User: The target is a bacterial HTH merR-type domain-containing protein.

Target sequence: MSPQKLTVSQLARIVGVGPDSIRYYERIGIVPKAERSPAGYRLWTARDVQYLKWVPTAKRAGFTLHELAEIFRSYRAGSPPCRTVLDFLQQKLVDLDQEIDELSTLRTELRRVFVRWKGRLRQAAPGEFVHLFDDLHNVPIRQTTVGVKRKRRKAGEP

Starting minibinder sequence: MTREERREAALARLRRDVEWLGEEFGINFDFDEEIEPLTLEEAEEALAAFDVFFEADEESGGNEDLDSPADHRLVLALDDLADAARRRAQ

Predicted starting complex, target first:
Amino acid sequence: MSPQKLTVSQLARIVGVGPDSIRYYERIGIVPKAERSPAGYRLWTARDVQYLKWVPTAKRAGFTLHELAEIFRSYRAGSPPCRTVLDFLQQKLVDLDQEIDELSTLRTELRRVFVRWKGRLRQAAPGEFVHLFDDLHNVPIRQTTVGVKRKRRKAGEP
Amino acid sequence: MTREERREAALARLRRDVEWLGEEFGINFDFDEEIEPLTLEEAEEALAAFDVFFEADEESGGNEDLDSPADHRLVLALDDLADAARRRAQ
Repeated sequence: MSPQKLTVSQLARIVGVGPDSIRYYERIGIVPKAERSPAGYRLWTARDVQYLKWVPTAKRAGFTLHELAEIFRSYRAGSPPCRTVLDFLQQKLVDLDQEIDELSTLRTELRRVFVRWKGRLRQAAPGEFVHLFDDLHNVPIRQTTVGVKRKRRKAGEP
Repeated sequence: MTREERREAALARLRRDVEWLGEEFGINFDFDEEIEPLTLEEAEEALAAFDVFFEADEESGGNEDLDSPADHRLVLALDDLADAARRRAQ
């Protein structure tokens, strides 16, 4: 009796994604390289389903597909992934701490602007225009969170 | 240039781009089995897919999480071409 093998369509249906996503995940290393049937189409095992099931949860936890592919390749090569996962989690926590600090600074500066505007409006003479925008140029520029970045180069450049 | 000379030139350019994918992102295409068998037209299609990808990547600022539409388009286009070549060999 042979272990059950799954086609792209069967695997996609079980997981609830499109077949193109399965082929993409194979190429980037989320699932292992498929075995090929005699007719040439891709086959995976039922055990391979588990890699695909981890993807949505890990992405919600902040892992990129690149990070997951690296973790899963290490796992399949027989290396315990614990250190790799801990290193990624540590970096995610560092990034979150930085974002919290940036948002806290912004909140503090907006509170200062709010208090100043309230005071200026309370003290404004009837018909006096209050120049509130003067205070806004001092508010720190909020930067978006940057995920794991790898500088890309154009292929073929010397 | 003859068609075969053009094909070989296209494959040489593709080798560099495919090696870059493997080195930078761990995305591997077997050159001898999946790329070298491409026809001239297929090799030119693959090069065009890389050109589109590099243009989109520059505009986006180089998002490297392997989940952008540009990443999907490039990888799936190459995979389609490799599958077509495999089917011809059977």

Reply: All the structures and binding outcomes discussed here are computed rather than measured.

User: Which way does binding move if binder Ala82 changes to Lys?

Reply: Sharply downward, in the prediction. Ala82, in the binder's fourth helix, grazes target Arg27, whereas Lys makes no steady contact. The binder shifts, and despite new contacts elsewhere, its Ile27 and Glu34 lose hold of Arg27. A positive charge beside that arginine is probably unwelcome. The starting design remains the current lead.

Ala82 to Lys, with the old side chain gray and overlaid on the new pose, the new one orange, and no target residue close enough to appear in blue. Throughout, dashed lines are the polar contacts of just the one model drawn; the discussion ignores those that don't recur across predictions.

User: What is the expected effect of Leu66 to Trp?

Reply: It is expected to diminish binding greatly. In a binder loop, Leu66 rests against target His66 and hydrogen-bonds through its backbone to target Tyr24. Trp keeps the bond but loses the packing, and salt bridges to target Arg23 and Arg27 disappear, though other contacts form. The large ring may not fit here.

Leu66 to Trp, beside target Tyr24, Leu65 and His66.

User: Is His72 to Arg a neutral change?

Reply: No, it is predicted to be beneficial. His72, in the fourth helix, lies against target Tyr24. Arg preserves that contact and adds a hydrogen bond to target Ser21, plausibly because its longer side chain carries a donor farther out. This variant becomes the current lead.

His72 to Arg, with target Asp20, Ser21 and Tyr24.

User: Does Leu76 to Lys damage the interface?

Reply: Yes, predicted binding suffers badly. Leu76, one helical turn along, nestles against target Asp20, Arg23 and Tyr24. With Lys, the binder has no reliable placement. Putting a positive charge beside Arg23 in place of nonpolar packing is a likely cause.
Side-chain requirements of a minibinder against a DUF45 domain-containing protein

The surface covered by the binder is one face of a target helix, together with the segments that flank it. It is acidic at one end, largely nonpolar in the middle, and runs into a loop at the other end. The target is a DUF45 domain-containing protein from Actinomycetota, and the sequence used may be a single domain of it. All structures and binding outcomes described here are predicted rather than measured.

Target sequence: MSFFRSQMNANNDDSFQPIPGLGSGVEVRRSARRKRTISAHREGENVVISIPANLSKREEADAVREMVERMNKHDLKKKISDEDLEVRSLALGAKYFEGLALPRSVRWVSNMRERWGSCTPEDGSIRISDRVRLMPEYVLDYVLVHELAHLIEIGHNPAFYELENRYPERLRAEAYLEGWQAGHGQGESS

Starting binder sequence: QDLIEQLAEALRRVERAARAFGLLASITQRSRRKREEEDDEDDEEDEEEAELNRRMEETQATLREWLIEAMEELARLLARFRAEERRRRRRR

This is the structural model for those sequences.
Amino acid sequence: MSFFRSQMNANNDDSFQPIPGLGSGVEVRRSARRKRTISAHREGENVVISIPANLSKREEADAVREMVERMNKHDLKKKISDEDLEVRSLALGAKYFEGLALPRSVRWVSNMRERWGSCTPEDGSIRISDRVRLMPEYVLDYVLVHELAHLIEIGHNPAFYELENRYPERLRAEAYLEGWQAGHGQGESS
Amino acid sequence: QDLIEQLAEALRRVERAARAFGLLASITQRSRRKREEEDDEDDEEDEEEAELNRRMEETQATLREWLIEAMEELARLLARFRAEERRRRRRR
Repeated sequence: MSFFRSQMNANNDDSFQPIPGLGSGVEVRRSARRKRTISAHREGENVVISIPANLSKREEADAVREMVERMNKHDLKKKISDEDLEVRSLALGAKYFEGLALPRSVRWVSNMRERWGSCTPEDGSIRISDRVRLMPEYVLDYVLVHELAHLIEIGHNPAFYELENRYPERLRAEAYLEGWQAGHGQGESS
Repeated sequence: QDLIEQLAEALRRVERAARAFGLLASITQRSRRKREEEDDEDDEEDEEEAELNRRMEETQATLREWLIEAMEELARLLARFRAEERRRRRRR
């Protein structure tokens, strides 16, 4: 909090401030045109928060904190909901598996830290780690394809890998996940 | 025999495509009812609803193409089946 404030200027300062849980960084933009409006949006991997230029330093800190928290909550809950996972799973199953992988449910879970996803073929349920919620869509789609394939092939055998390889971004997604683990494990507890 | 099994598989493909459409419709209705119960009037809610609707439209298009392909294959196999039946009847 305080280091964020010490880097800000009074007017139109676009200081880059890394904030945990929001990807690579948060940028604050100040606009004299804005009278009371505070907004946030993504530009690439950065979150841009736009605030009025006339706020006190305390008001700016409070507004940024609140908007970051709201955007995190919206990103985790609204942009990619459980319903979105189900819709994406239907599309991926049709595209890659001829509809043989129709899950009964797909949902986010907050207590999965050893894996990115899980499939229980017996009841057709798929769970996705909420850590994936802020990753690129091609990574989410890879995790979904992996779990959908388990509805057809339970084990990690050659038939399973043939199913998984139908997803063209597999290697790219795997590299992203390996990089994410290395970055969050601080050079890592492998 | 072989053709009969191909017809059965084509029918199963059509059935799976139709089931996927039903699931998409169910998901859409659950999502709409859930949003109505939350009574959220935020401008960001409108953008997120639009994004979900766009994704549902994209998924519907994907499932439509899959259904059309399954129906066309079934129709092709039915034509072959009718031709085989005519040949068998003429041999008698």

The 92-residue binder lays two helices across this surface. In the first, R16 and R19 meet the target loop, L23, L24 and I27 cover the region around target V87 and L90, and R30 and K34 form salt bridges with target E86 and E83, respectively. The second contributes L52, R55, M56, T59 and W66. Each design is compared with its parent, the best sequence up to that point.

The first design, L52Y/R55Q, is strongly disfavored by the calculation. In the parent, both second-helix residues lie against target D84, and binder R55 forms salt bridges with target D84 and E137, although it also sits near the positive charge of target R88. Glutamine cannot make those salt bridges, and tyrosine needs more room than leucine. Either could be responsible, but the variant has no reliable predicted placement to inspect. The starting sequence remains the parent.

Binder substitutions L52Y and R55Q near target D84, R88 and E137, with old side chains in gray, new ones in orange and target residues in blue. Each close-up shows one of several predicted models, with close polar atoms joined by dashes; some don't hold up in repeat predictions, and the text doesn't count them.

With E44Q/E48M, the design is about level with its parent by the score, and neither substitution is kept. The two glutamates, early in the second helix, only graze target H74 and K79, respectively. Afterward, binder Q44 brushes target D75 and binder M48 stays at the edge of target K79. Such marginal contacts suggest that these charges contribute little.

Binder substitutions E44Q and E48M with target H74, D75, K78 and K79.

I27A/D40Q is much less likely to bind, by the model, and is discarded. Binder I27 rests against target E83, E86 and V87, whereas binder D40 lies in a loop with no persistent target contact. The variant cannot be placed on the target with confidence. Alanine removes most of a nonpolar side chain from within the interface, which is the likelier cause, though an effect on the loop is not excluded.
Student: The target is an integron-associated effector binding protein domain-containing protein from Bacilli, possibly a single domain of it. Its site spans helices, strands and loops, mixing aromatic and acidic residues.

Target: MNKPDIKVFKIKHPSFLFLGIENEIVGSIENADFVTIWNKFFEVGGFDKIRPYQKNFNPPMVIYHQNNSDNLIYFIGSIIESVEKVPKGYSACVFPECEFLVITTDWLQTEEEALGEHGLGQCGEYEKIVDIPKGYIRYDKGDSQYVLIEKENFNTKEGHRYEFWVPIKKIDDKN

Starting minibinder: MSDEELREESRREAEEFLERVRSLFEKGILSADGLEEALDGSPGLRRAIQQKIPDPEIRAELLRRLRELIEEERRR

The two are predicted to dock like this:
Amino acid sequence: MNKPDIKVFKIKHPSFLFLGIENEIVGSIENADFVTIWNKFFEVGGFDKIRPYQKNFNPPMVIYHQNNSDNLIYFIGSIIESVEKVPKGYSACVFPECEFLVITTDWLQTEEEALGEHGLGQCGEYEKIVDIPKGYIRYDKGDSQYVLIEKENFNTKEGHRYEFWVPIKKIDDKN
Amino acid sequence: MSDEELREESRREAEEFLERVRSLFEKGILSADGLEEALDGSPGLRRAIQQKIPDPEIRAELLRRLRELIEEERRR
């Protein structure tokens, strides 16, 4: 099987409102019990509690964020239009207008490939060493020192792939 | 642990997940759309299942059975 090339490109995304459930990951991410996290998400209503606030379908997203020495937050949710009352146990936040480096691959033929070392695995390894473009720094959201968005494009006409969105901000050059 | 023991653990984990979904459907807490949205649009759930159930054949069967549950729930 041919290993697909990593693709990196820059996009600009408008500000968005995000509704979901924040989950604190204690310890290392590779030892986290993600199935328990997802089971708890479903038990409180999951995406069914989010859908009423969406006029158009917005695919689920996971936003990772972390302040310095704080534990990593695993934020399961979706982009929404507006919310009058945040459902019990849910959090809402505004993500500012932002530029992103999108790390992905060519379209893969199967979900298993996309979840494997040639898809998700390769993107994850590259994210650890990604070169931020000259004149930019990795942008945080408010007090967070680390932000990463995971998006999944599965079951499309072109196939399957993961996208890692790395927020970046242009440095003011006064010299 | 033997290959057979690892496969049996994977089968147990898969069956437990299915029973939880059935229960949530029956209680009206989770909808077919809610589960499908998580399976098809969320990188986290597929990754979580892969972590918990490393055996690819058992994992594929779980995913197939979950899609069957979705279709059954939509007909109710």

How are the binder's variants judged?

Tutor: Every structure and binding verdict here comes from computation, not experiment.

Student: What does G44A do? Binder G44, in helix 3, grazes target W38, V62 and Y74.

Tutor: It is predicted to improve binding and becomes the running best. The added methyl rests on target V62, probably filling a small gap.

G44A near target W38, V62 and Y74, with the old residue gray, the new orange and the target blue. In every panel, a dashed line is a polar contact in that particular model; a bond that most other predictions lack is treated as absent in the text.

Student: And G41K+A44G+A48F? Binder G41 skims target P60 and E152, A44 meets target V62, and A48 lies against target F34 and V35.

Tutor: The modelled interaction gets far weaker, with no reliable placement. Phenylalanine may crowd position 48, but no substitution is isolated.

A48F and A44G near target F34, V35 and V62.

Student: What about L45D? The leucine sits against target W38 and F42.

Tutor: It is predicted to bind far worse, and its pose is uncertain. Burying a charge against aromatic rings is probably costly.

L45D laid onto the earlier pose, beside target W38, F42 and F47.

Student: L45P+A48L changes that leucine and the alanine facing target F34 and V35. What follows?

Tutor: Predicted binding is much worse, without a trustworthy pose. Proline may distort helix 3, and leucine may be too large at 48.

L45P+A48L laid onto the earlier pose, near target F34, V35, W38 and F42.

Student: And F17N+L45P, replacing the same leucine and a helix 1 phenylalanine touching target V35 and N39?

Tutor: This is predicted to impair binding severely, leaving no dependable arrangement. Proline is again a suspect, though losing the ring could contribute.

========

Go through the listing and say how many lines contain the string "MSDEELREESRREAEEFLERVRSLFEKGILSADGLEEALDGSPGLRRAIQQKIPDPEIRAELLRRLRELIEEERRR", offering only the number.

#### Response box:
2